Bill Burns a refusé de commenter l’appel des États-Unis à la libération
de Mohamed Morsi, arrêté peu après sa destitution par l’armée le 3
juillet. "Vous devrez vous adresser aux autorités égyptiennes à ce
propos. Mais nous avons (de notre côté) été clairs sur la question",
a-t-il dit lors d’une conférence de presse. Le nouveau pouvoir égyptien
n’a pas donné d’écho à cette requête, assurant que l’ex-chef d’État se
trouvait "en lieu sûr" et était "traité dignement".

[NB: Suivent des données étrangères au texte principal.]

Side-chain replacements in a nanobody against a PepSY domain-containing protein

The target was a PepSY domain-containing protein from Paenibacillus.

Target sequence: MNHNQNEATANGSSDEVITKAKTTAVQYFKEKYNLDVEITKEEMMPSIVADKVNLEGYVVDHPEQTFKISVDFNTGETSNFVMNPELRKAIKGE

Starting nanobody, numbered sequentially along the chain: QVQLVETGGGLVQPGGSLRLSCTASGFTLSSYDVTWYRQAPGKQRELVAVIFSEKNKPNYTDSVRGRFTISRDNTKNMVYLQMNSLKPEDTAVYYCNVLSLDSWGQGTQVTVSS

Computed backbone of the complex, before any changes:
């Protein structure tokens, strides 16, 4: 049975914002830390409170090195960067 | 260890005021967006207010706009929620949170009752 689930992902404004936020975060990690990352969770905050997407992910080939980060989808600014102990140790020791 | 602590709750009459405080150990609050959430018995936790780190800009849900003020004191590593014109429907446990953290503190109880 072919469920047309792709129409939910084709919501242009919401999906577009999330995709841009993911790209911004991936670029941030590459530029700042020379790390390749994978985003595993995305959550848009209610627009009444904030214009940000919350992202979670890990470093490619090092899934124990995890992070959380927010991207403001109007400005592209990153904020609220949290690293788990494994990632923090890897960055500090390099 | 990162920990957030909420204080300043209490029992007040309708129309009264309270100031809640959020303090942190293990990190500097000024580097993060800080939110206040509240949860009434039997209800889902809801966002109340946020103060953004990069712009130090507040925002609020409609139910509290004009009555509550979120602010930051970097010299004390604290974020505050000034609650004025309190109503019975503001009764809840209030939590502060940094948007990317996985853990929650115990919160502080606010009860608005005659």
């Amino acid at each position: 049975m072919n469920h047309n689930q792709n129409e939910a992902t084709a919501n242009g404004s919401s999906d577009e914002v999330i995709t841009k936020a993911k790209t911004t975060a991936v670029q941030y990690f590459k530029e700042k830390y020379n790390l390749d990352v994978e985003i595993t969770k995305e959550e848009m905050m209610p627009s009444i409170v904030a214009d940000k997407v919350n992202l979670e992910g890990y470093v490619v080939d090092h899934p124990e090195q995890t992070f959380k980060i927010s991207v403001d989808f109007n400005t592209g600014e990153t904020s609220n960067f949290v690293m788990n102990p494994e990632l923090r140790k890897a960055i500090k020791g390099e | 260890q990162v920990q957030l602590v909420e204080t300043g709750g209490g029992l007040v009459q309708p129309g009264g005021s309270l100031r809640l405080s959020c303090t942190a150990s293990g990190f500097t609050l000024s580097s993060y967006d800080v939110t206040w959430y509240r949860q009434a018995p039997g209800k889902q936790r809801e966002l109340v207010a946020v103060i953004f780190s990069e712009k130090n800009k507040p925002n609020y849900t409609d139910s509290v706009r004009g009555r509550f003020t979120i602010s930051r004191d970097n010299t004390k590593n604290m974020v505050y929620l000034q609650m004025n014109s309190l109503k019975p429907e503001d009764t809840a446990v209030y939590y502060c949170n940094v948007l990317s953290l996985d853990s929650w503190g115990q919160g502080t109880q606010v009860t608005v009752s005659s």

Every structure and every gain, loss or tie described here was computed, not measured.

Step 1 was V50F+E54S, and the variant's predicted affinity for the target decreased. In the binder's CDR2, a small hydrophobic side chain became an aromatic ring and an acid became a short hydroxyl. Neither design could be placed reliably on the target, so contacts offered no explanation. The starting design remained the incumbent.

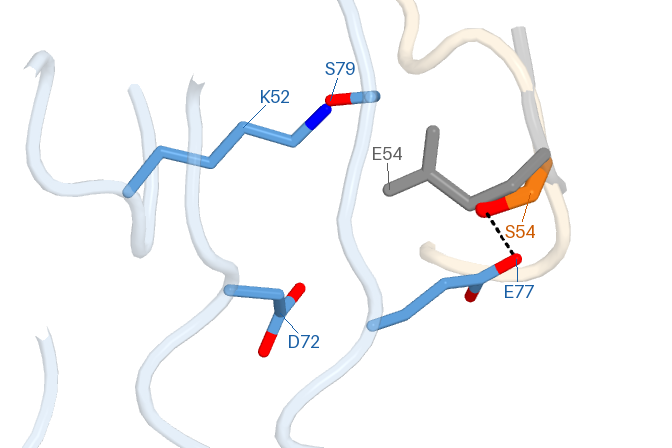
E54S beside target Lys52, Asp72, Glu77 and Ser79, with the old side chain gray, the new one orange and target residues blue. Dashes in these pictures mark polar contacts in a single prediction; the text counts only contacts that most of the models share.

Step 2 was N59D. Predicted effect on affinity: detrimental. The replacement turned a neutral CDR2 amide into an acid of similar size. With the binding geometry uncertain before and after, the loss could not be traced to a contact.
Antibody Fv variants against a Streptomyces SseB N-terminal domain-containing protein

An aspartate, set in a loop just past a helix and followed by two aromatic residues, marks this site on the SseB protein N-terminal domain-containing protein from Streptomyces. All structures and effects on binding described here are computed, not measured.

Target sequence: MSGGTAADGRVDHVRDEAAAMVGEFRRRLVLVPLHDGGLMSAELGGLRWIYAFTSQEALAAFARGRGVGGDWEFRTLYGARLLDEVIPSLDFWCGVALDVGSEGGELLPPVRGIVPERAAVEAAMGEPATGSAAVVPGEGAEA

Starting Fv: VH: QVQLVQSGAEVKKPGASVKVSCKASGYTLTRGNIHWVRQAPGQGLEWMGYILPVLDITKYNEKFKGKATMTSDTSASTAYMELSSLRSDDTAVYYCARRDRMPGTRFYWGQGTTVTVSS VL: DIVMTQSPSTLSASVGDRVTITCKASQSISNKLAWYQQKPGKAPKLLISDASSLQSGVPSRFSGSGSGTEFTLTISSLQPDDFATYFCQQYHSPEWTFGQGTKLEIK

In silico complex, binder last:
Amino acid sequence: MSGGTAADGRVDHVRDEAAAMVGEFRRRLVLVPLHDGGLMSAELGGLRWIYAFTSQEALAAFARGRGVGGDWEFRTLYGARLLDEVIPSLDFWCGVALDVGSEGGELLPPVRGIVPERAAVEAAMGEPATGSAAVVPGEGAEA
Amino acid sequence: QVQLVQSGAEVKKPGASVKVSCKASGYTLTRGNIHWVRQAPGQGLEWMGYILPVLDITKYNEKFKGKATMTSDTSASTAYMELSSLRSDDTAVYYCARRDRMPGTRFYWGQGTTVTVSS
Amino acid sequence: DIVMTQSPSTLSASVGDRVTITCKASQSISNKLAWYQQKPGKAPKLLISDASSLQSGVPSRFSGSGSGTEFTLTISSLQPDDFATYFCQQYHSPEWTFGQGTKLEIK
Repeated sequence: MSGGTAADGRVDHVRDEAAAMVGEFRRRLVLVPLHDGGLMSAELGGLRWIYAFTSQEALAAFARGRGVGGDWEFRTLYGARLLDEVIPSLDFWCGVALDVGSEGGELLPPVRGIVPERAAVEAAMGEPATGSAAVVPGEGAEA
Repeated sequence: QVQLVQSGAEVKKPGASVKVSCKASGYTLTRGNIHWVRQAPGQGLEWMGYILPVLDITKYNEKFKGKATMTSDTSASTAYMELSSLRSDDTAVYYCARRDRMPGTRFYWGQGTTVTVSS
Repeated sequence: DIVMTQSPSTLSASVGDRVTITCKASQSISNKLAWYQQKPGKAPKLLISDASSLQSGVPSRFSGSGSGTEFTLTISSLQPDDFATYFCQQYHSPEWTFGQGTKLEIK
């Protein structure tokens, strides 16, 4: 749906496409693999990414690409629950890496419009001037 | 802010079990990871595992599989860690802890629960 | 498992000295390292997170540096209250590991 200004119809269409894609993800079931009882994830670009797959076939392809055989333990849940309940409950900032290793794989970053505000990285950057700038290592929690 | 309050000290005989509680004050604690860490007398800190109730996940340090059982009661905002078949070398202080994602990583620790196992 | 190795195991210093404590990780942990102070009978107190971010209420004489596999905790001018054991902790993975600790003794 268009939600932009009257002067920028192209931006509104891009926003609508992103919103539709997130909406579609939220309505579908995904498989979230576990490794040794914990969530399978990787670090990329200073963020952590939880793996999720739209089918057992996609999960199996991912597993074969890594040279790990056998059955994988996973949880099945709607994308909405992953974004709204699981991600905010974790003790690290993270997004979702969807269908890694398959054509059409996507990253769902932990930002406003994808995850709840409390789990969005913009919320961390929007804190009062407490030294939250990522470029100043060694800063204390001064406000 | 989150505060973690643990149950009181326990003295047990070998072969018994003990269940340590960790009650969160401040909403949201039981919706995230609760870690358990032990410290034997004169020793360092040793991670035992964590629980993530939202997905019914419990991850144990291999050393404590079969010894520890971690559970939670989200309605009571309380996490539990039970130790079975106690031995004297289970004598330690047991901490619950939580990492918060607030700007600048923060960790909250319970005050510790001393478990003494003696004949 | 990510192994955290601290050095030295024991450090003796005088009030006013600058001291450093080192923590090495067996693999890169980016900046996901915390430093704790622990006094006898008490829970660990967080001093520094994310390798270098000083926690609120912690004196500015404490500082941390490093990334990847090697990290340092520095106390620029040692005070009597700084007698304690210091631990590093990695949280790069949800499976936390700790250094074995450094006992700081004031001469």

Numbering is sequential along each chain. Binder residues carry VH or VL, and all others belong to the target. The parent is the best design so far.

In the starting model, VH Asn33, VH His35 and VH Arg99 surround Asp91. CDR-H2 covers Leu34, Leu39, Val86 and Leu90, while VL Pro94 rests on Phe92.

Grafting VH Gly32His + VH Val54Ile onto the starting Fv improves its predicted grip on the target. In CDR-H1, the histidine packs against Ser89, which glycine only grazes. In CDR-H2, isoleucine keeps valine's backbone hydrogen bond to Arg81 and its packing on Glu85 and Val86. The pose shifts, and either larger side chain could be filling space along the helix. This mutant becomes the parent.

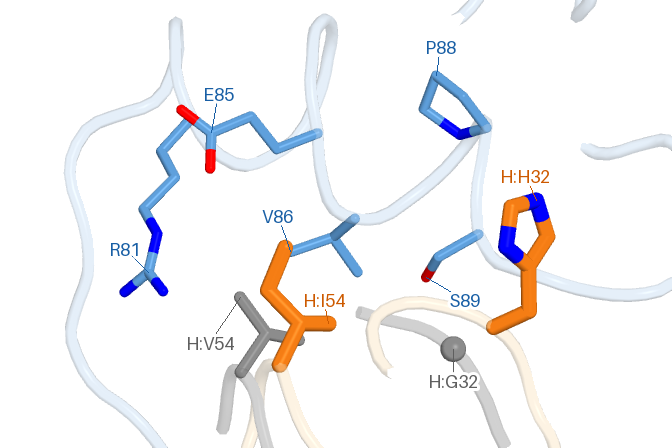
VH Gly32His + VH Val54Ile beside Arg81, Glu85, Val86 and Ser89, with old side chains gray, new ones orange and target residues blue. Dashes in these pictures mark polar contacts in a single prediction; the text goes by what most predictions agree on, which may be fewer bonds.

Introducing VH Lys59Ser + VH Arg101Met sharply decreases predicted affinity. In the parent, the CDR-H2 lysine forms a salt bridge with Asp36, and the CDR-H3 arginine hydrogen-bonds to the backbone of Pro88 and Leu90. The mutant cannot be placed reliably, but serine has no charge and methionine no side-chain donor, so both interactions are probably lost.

Auparavant, Bill Burns s’était entretenu avec les principaux
responsables intérimaires, selon l’agence Mena : le Premier ministre
Hazem Beblawi, le président Adly Mansour et le général Abdel Fattah
al-Sissi, le nouvel homme fort du pays, qui devrait rester ministre de
la Défense. Le mouvement Tamarrod, à l’origine des rassemblements de
masse contre Morsi fin juin, a en revanche refusé de le rencontrer,
invoquant le sentiment, largement partagé parmi les manifestants
anti-Morsi, que Washington avait soutenu le président déchu. La visite
de Bill Burns est la première d’un haut responsable américain depuis le
renversement de Mohamed Morsi par l’armée, après des manifestations
monstres. Les violences qui ont suivi ont fait une centaine de morts.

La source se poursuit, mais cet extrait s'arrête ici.